Indeed, though the authors are unsparing in their account of Hayes’ crimes, they seem to reserve the greatest ire for the British Bankers’ Association. The association’s Libor manager, John Ewan, comes out particularly badly. “Tall and gawky with bulging eyes and prominent sideburns”, Ewan is portrayed as lacking the experience or training to do his job. When Ewan testifies in the trial of Hayes, “what emerged over the next four days was an institution that was comically inept, almost certainly dishonest, and which ultimately bears as much responsibility for one of the worst episodes of market abuse as any trader”.

MORE TO COME
After a review in 2012, the British Bankers’ Association lost its responsibility for managing Libor, which is now overseen by a subsidiary of the New York Stock Exchange. Libor-setting has been declared a regulated activity and it is a standalone crime to attempt to manipulate it. This ends a bizarre situation in which one of the world’s most important benchmarks “resided in a kind of regulatory wasteland”.

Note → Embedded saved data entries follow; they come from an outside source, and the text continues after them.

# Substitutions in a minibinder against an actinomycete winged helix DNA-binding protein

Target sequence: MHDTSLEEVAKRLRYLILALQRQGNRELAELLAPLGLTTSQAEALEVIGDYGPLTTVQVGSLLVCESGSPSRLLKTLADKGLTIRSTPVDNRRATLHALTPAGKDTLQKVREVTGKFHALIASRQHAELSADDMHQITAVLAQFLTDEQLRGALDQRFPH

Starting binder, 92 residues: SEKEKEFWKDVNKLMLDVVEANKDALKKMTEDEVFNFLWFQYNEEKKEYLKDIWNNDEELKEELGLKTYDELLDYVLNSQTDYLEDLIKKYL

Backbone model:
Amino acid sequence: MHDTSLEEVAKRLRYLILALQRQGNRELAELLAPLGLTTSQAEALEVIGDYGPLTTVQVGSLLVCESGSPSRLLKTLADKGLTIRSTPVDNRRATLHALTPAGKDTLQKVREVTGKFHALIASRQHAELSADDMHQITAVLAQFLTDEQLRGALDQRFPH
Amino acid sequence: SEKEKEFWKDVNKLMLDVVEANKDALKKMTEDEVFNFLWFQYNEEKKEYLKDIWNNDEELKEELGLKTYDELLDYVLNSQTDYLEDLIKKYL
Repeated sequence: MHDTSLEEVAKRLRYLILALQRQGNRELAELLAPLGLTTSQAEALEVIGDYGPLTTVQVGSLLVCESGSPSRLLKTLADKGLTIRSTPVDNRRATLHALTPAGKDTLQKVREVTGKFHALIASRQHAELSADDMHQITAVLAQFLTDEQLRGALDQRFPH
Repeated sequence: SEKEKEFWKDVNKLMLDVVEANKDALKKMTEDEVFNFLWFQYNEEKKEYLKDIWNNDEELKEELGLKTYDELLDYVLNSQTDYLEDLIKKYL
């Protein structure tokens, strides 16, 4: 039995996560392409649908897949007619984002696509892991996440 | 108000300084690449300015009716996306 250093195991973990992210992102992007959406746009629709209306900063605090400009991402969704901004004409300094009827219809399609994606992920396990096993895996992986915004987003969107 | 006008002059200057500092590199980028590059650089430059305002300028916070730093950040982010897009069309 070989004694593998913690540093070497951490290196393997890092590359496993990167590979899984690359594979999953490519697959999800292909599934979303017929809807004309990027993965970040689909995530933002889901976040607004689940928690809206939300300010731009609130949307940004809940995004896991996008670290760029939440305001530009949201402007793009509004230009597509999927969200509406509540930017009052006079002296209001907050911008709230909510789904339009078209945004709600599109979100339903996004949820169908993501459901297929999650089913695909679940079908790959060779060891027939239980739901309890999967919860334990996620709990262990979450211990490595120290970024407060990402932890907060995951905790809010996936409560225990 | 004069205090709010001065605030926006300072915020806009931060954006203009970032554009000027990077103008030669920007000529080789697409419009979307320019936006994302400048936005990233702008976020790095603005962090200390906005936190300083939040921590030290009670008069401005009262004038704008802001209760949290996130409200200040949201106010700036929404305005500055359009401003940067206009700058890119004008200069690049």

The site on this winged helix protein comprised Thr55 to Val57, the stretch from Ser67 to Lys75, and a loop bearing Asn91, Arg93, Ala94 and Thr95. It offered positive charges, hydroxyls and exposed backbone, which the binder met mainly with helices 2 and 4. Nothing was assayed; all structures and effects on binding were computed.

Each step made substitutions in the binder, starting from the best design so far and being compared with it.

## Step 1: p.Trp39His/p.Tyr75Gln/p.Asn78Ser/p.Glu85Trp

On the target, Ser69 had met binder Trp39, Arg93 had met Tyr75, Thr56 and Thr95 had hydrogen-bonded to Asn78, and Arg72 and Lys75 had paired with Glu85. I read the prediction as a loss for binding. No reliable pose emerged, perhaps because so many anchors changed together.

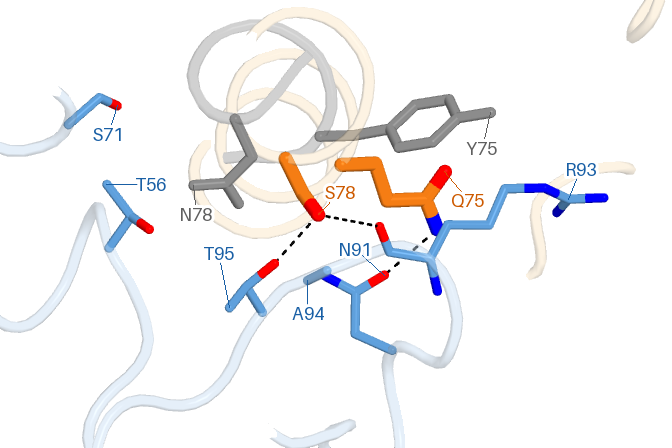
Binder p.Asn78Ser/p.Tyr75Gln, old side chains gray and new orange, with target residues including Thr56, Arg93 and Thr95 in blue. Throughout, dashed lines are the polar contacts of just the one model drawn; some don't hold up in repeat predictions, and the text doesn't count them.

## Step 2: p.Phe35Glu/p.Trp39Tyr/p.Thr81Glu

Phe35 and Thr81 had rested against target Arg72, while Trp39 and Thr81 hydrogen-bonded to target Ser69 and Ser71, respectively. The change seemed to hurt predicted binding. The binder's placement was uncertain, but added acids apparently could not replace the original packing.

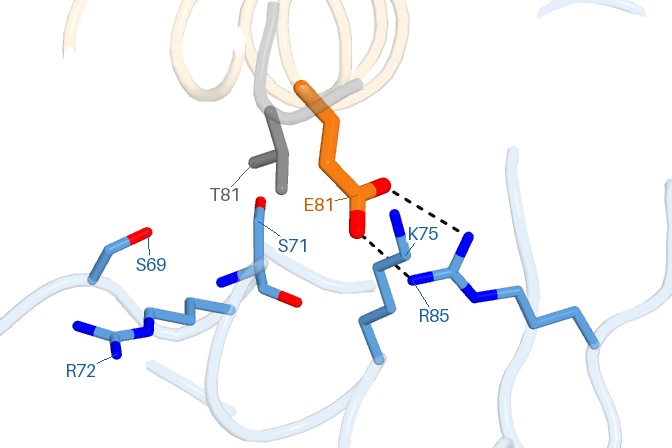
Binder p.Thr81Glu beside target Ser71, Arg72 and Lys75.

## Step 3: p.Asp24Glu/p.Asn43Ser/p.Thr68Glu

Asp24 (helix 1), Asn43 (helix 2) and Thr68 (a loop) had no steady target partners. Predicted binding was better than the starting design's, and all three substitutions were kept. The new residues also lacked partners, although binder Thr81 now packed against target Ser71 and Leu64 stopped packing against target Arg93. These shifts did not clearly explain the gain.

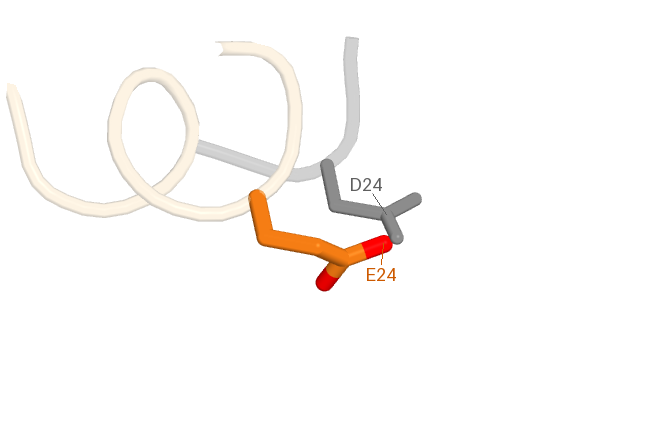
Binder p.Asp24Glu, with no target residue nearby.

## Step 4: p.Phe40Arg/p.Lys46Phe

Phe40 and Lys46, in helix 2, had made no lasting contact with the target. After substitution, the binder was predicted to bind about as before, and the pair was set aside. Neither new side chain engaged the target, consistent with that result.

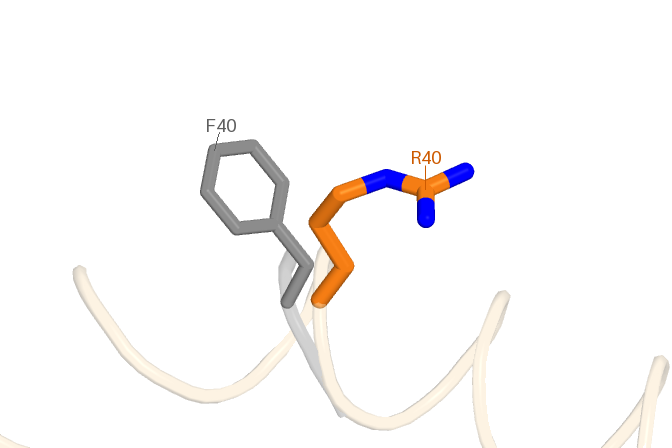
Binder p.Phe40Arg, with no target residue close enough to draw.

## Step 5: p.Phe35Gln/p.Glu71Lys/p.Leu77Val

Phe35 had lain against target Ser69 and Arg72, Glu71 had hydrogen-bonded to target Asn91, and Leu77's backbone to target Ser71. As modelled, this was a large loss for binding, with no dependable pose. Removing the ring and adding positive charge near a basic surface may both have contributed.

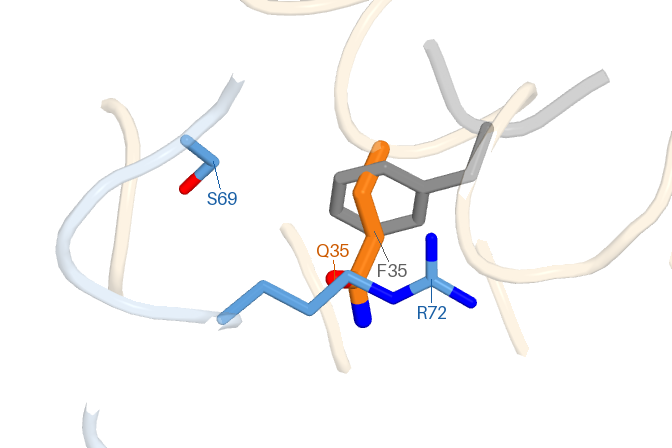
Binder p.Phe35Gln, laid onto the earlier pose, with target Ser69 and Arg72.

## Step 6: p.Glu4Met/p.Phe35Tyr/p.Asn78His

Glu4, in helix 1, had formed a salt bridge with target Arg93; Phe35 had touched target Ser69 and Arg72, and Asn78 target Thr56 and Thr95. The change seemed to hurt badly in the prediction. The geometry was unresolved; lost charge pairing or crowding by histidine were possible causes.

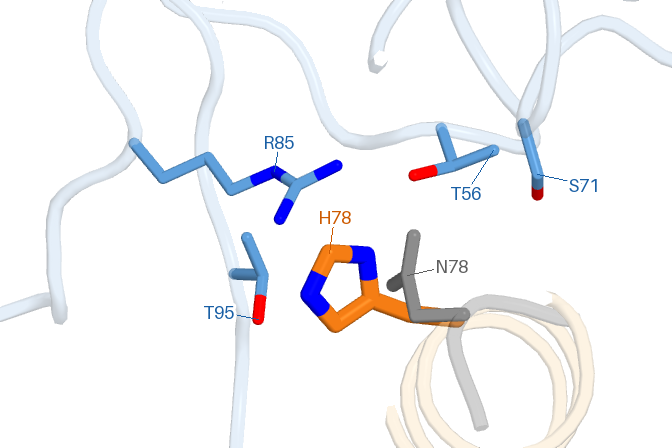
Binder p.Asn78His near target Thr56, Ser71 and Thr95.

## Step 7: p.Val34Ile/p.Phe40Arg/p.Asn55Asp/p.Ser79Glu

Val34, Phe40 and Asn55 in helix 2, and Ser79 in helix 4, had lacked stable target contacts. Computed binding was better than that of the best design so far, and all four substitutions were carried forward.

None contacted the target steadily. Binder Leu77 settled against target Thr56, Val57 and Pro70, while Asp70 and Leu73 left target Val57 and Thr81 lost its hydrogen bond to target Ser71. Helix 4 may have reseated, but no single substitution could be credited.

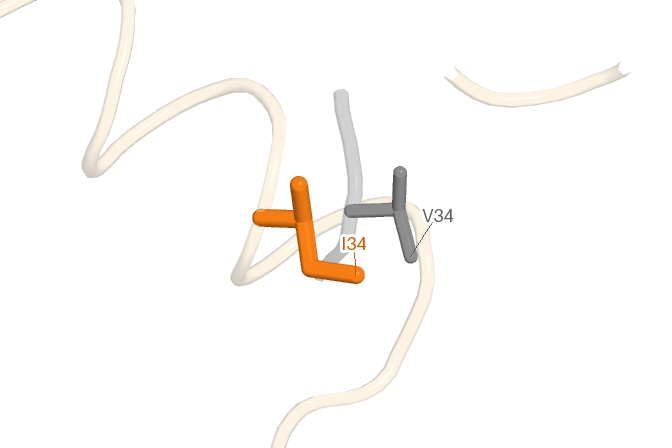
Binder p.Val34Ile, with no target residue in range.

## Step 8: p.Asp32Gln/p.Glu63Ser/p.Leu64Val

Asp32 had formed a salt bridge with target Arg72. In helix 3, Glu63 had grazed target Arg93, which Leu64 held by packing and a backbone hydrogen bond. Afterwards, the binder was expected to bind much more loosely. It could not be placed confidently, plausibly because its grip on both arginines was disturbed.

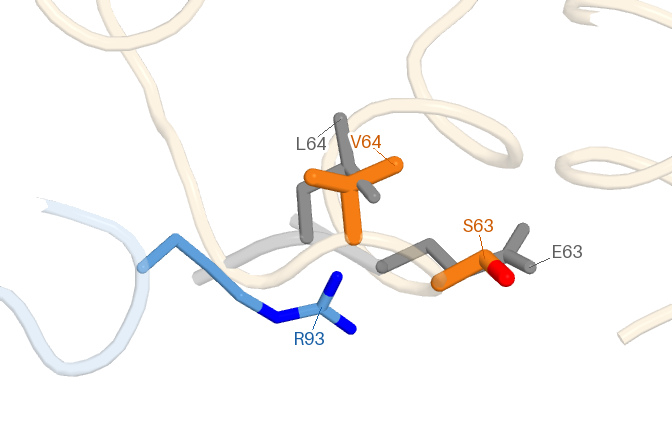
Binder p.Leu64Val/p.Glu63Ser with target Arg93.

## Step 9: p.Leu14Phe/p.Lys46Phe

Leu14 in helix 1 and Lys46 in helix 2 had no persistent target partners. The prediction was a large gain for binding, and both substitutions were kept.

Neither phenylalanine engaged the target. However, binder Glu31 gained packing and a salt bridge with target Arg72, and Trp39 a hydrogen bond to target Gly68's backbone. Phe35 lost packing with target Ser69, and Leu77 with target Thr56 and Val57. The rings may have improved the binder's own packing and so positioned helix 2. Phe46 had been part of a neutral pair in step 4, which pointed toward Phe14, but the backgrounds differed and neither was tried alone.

That ought to be the end of it – though, as the authors write in their epilogue, journalists and regulators who probed the Libor scandal have discovered evidence of rate-fixing elsewhere. Traders seem to have tampered with the Euro Interbank Offered Rate (Euribor), while bankers have conspired to fix foreign-exchange rates in their favour, a scandal that has already cost the banks nearly $10 billion in fines.

It’s hard to resist the conclusion that competitive and ruthless finance workers will push the limits. Strong, effective regulators are needed to rein them in.

METAPHOR
This book is well worth reading. Its authors have structured a lot of difficult material into a taut and concise 174 pages, littered with pithy quotes and observations that are clearly the product of months of reporting. It is no surprise that a review on the back of the book compares it to Michael Lewis’s Liar’s Poker, another gripping and unflattering portrayal of traders.

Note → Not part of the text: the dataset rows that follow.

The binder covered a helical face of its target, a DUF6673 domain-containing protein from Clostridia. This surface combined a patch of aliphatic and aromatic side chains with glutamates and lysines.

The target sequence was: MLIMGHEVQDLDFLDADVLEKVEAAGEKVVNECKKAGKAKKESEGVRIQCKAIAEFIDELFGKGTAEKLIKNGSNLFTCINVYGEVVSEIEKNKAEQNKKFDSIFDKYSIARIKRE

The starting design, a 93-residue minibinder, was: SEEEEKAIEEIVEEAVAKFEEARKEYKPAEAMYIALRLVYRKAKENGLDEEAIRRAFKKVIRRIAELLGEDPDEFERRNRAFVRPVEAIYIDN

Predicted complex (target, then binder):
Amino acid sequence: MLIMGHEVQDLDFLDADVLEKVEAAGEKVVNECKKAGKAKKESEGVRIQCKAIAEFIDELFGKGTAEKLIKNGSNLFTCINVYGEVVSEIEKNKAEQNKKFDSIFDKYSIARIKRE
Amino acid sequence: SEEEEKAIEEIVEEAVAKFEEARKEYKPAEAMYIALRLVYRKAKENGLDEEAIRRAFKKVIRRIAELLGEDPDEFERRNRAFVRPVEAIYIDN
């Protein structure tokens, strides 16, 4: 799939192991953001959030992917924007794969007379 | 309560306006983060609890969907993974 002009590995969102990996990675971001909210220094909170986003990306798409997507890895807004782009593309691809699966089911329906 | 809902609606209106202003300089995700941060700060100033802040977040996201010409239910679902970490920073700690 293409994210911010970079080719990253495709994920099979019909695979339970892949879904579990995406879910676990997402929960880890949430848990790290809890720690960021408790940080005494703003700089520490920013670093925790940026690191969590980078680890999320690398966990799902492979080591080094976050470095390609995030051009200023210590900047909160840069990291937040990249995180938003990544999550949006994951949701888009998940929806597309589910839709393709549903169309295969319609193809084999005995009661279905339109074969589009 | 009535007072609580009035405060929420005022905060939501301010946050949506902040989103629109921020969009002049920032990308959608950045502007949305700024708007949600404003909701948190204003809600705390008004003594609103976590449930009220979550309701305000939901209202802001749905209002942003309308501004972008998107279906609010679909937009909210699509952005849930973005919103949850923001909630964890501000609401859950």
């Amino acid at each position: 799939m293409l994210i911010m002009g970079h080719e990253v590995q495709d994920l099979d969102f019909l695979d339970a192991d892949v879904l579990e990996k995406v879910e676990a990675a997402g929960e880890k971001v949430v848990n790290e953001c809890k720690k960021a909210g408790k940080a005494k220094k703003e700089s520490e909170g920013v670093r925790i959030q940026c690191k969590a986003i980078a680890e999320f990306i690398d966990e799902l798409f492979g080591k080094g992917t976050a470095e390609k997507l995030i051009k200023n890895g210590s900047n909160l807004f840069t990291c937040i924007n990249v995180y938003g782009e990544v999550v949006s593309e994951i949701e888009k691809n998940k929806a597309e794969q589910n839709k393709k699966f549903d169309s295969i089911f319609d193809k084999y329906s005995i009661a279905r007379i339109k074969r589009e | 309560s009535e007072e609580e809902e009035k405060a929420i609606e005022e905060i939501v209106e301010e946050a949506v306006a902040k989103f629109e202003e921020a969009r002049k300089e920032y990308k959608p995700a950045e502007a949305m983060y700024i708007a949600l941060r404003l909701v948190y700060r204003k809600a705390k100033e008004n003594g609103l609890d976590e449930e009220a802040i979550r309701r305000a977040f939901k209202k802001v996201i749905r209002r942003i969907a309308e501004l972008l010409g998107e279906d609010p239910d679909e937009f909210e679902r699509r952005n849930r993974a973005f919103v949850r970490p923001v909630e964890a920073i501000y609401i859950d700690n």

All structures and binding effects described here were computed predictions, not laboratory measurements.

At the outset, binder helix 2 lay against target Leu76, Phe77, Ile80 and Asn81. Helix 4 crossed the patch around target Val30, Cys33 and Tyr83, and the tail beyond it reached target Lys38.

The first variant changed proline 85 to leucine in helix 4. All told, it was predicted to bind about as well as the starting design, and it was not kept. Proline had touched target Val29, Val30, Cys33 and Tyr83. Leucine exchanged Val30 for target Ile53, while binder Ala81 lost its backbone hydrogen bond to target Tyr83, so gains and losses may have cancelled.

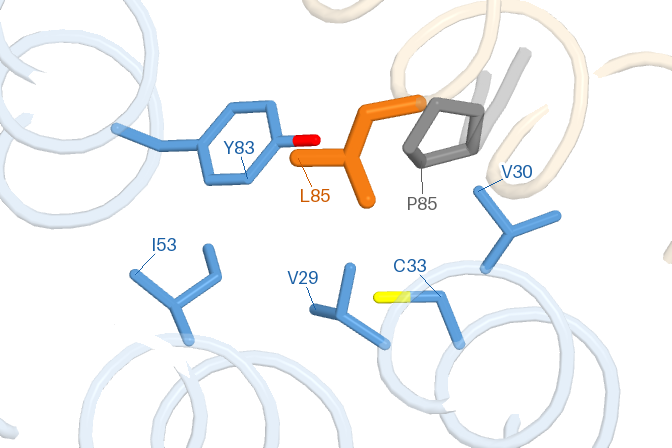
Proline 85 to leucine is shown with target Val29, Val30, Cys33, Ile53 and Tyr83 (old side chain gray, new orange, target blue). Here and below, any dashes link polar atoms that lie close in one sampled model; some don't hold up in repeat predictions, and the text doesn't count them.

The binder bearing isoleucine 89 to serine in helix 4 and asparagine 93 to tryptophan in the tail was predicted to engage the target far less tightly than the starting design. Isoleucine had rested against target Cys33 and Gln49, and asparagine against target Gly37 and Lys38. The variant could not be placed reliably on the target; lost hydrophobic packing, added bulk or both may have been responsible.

However, while Lewis’s genius was to make the arcane world of high finance accessible to the average reader, the authors of The Fix have not quite achieved the same feat. There are few metaphors as memorable as, say, Matt Taibbi’s description of Goldman Sachs as a “great vampire squid”. Instead, Vaughan and Finch have stuck to the facts. That’s fine, but for a book so strewn with numbers and technical language, there is a risk its readership will be limited to those who are already familiar with its subject. That is a shame because, as the authors explain, the fixing of the world’s most important number affects nearly everyone on earth.